** Task material follows **
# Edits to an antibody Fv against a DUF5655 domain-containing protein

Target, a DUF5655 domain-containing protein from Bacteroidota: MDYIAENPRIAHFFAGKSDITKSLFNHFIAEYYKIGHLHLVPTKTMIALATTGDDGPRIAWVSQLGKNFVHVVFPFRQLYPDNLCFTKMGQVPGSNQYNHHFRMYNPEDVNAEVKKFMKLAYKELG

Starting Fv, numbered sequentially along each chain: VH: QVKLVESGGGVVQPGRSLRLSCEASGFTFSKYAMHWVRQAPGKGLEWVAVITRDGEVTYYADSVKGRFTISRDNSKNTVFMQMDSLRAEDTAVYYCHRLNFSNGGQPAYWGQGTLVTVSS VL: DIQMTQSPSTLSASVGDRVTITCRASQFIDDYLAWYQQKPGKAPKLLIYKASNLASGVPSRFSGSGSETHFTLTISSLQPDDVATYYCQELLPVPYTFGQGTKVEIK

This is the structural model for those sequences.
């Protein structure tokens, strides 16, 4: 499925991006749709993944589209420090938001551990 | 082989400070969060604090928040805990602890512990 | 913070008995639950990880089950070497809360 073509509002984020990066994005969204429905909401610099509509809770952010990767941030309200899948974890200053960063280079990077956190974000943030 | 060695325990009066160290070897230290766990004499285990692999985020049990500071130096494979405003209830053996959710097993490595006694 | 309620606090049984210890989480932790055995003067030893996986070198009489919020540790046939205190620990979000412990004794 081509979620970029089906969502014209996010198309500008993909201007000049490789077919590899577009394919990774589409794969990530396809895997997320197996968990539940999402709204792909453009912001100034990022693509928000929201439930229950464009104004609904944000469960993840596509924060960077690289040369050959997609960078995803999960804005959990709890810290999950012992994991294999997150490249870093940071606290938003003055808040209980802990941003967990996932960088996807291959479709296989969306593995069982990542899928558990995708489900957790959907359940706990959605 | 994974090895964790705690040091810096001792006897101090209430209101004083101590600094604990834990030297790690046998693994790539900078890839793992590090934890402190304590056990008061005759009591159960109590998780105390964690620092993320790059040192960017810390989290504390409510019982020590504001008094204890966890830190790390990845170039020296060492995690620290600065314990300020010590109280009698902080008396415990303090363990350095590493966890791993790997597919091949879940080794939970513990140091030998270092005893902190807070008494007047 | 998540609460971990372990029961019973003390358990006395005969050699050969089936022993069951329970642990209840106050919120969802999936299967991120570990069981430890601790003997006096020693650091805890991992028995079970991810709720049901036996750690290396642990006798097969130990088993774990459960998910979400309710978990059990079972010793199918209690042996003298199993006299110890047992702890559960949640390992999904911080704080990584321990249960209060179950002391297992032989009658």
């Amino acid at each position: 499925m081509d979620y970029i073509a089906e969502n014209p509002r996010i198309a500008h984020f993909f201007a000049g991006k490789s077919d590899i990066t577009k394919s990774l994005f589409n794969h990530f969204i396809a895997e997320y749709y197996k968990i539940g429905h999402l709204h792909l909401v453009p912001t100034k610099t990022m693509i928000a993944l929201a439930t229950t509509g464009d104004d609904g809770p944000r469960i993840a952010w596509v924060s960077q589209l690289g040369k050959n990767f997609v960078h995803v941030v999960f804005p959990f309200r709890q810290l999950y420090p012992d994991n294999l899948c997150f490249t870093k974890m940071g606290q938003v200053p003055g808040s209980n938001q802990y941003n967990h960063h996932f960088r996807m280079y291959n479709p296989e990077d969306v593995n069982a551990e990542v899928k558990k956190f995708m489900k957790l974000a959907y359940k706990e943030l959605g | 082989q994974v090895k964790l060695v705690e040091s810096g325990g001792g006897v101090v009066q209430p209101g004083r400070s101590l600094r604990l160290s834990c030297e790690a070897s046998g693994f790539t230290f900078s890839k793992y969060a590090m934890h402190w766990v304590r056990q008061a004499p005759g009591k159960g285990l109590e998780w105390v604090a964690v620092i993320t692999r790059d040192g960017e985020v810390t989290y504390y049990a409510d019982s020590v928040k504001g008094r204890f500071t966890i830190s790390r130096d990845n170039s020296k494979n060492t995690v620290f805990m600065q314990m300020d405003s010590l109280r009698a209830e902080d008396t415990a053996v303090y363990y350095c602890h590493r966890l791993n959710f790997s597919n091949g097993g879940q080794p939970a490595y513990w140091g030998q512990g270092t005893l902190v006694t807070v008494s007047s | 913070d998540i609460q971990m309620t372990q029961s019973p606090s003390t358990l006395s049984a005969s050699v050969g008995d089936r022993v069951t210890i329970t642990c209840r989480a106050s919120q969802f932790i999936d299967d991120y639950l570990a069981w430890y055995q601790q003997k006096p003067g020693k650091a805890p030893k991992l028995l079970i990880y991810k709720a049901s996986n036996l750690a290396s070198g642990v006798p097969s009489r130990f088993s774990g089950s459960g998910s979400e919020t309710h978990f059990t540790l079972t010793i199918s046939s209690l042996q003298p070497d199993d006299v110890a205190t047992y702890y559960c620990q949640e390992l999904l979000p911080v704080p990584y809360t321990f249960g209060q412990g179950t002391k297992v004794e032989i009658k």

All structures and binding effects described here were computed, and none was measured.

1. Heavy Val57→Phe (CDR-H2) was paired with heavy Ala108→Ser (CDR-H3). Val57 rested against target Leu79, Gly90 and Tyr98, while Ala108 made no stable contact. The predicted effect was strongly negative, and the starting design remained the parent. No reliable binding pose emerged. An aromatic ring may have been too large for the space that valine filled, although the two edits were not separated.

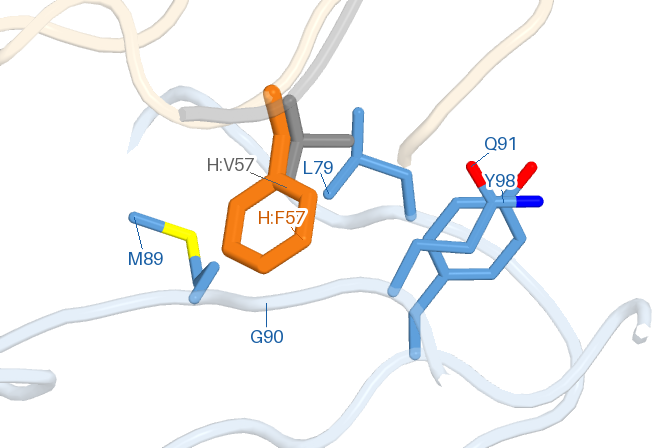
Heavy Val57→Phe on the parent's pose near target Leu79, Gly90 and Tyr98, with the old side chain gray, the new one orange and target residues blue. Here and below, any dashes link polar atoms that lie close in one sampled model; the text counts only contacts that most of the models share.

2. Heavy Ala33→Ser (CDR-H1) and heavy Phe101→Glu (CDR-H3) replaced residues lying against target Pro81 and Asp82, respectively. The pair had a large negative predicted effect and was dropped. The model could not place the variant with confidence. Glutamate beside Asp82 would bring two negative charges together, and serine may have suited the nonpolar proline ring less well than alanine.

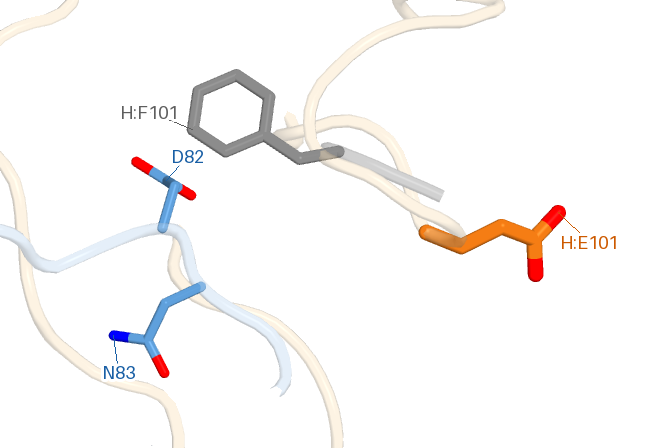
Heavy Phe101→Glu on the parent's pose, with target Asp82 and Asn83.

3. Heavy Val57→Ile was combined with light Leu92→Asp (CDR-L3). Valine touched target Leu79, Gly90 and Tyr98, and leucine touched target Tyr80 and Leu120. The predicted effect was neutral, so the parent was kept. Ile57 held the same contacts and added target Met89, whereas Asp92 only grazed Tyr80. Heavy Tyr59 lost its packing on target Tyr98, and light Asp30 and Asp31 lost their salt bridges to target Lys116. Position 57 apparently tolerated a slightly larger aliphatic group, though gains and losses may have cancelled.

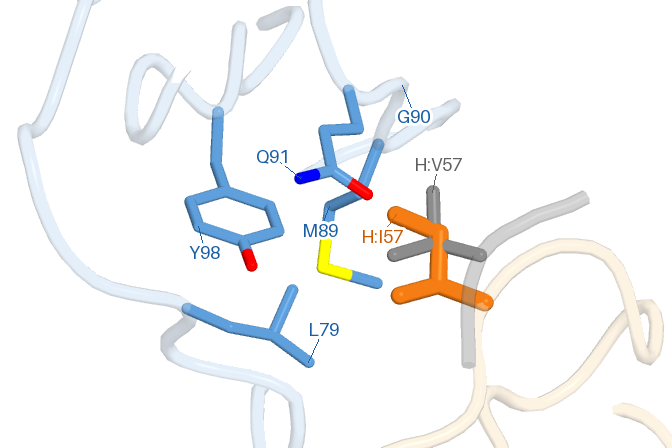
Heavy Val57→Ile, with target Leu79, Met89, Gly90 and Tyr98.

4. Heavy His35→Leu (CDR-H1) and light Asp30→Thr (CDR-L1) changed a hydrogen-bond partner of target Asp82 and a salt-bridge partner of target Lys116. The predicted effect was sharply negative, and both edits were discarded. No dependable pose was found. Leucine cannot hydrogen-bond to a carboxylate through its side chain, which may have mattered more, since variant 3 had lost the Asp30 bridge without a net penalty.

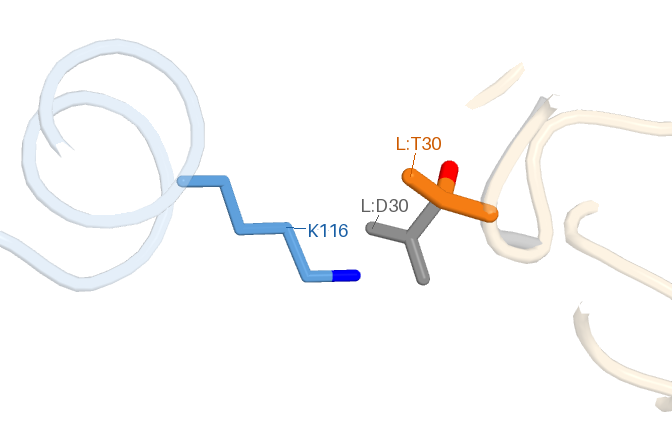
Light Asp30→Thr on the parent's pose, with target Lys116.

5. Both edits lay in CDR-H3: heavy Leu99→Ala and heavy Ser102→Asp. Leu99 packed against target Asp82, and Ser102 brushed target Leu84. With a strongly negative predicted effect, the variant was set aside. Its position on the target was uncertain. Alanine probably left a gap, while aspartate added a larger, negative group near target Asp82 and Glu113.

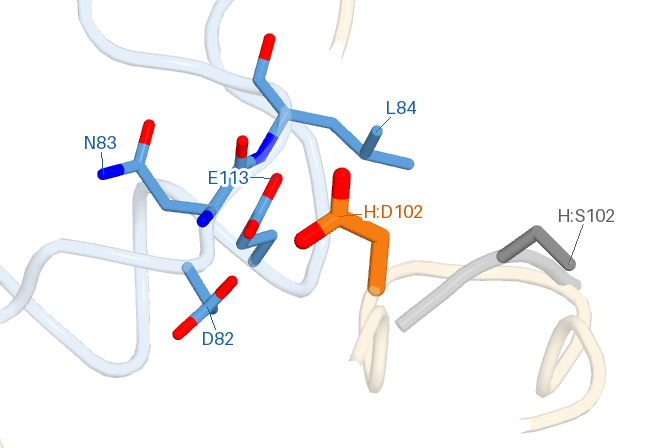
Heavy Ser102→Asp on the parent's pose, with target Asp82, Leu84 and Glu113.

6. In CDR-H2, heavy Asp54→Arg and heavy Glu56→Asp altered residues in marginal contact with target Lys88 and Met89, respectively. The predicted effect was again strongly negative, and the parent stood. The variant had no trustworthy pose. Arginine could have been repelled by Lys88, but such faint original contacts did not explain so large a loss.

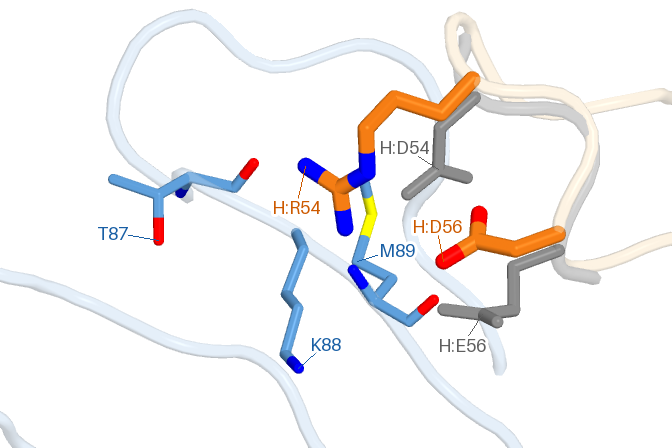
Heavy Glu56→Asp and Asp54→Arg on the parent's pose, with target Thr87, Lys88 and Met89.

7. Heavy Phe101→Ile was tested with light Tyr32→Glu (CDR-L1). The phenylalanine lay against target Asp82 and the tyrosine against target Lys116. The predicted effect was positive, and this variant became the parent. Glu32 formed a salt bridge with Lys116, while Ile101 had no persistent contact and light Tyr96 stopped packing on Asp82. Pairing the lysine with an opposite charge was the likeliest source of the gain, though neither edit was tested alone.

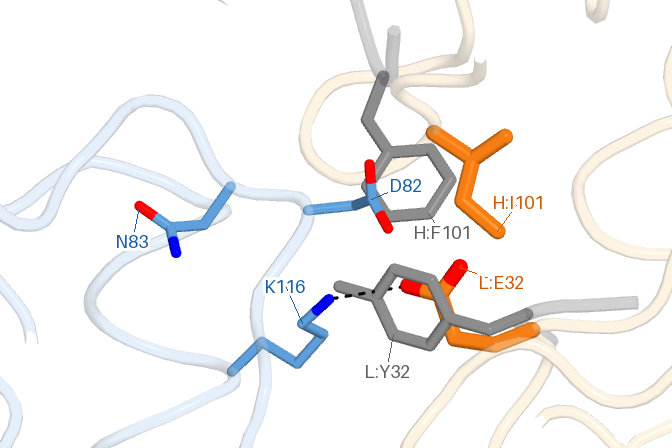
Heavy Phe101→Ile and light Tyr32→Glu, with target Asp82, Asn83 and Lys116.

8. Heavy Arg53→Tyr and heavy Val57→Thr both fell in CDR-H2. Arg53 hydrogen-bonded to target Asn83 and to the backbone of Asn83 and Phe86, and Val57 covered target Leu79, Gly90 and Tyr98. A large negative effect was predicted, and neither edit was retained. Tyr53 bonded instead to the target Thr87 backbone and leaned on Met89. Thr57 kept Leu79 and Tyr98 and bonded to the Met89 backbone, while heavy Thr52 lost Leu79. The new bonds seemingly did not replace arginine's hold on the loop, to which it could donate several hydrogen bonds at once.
** End of Task material **
Activity
Beginning at the line above that contains "7. Heavy Phe101→Ile" and going on through the line that contains "Heavy Phe101→Ile and", please copy every line exactly, leaving the pictures out and adding nothing.

Finished exercise
7. Heavy Phe101→Ile was tested with light Tyr32→Glu (CDR-L1). The phenylalanine lay against target Asp82 and the tyrosine against target Lys116. The predicted effect was positive, and this variant became the parent. Glu32 formed a salt bridge with Lys116, while Ile101 had no persistent contact and light Tyr96 stopped packing on Asp82. Pairing the lysine with an opposite charge was the likeliest source of the gain, though neither edit was tested alone.

Heavy Phe101→Ile and light Tyr32→Glu, with target Asp82, Asn83 and Lys116.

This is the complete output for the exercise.